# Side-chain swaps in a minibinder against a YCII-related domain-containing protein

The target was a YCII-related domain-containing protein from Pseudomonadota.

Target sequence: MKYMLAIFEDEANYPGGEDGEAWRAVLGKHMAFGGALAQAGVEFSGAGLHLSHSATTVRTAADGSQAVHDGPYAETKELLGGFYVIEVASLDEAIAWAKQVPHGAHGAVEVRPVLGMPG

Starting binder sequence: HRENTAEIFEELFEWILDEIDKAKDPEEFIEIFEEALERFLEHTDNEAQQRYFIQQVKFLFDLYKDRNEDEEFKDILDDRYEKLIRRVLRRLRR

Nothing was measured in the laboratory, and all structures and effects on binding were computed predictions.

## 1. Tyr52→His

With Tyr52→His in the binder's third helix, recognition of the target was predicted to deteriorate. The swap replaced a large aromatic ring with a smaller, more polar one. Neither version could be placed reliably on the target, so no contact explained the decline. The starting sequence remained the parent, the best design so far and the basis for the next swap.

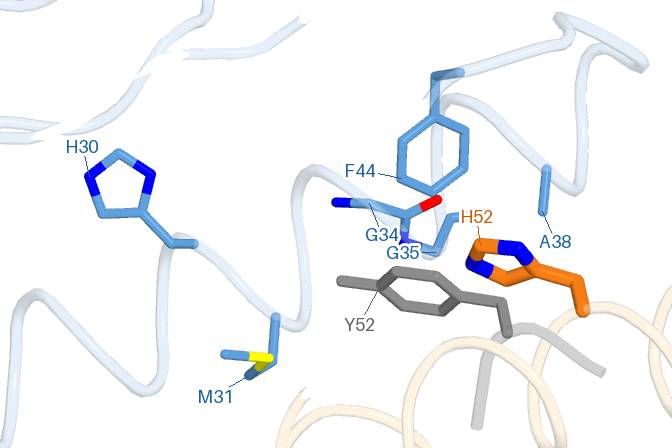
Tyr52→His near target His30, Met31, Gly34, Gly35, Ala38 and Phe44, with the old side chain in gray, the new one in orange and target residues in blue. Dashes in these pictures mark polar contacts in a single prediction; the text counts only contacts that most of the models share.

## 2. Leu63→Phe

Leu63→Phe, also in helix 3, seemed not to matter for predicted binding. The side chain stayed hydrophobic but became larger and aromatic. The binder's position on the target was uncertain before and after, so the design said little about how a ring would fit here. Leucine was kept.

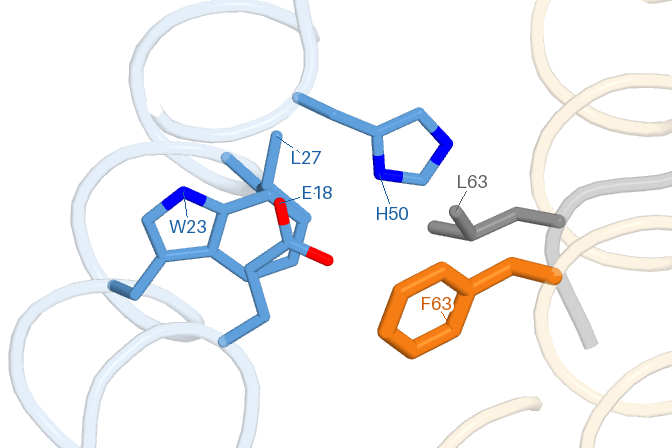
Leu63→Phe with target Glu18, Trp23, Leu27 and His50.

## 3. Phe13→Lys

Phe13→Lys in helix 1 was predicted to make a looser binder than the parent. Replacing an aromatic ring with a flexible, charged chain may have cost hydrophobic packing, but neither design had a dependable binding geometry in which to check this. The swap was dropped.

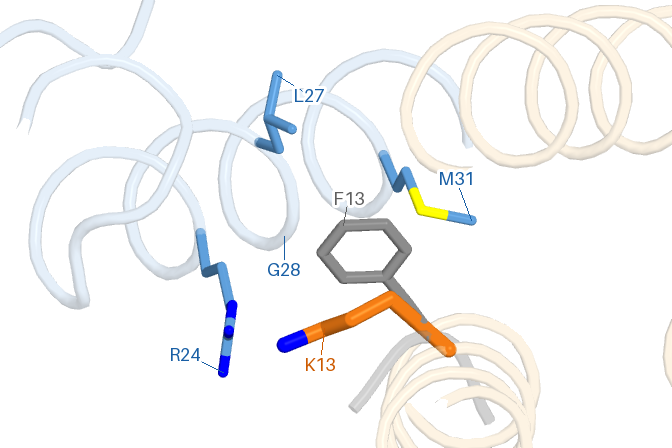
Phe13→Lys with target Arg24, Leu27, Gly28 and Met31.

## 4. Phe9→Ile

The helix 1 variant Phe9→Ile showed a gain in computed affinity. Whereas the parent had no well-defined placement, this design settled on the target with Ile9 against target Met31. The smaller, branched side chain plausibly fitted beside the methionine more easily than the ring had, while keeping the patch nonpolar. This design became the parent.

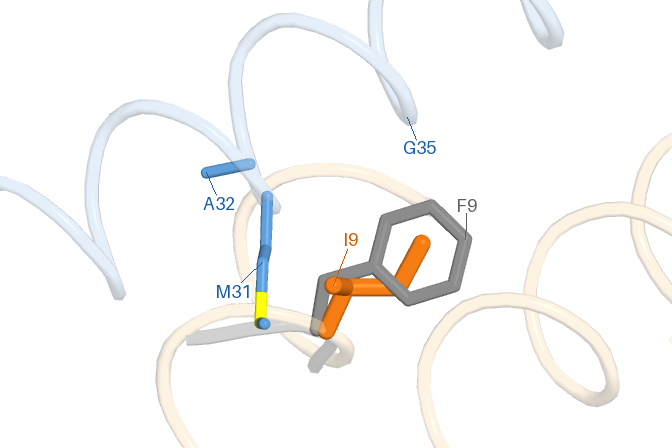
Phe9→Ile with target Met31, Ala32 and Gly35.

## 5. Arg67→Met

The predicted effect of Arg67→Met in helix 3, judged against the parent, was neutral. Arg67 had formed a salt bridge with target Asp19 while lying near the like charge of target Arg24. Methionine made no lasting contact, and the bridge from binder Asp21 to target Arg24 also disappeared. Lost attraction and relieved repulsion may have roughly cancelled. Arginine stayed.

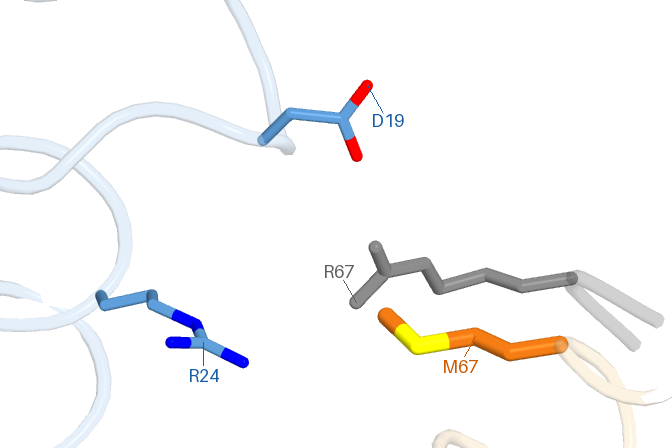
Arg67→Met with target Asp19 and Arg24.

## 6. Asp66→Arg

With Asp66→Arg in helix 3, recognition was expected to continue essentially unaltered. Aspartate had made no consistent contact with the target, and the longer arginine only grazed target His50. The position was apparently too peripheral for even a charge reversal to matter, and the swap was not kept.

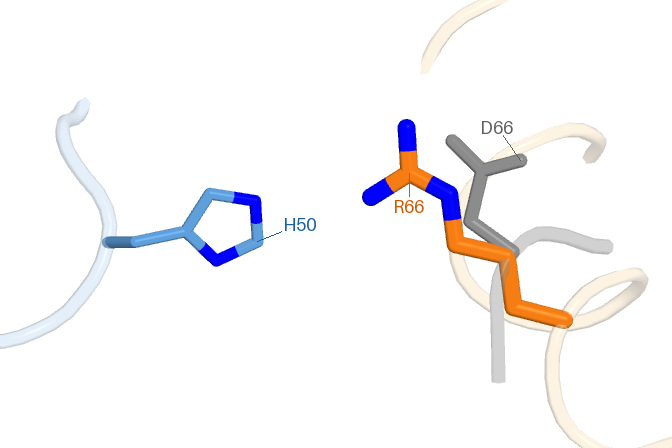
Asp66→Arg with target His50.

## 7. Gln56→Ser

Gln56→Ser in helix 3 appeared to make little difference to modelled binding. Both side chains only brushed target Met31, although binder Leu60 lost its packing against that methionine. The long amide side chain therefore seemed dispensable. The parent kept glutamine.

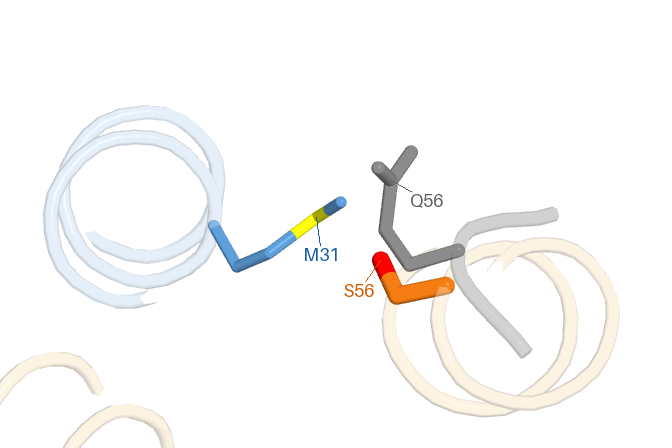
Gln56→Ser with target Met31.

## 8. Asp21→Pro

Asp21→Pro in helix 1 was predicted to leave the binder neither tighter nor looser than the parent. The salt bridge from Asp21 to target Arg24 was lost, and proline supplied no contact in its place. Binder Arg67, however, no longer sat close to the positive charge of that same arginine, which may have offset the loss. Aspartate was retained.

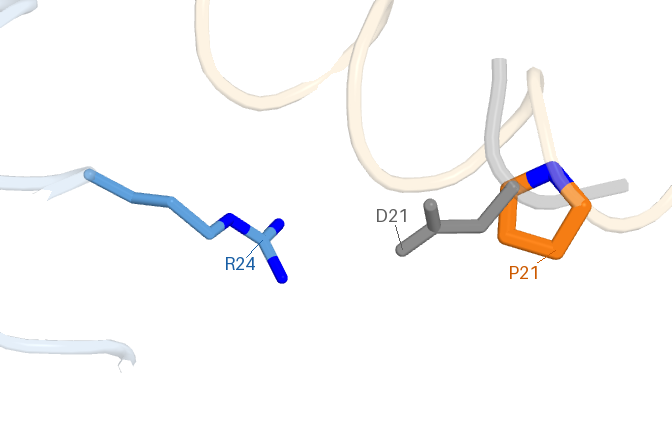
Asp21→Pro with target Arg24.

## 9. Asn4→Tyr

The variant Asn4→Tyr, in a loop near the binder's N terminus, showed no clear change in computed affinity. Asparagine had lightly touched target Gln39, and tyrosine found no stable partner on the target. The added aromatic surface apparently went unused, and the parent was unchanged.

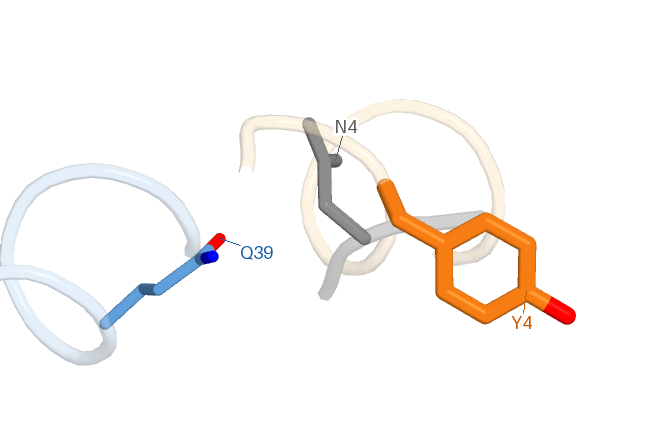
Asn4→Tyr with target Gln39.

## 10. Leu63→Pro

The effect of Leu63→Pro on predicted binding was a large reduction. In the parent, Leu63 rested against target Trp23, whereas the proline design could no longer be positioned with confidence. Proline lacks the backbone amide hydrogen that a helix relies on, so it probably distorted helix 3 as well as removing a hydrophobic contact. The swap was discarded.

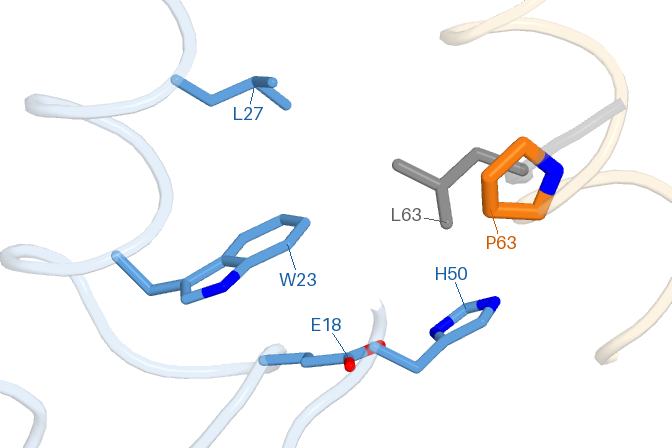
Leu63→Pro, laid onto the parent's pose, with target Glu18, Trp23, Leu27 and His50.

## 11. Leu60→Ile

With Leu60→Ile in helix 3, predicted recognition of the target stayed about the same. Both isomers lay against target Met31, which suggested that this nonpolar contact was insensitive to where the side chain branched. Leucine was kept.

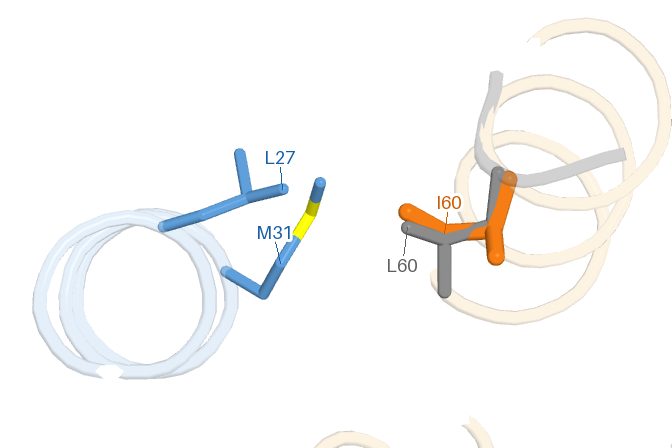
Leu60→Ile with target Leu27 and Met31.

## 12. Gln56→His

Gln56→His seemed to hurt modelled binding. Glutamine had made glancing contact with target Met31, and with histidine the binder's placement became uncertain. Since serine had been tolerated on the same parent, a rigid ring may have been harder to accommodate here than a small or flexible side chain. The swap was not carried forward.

● Task brief:
Within the records, filter for lines that contain the word "related" and show each one.

● Exercise answer:
# Side-chain swaps in a minibinder against a YCII-related domain-containing protein
The target was a YCII-related domain-containing protein from Pseudomonadota.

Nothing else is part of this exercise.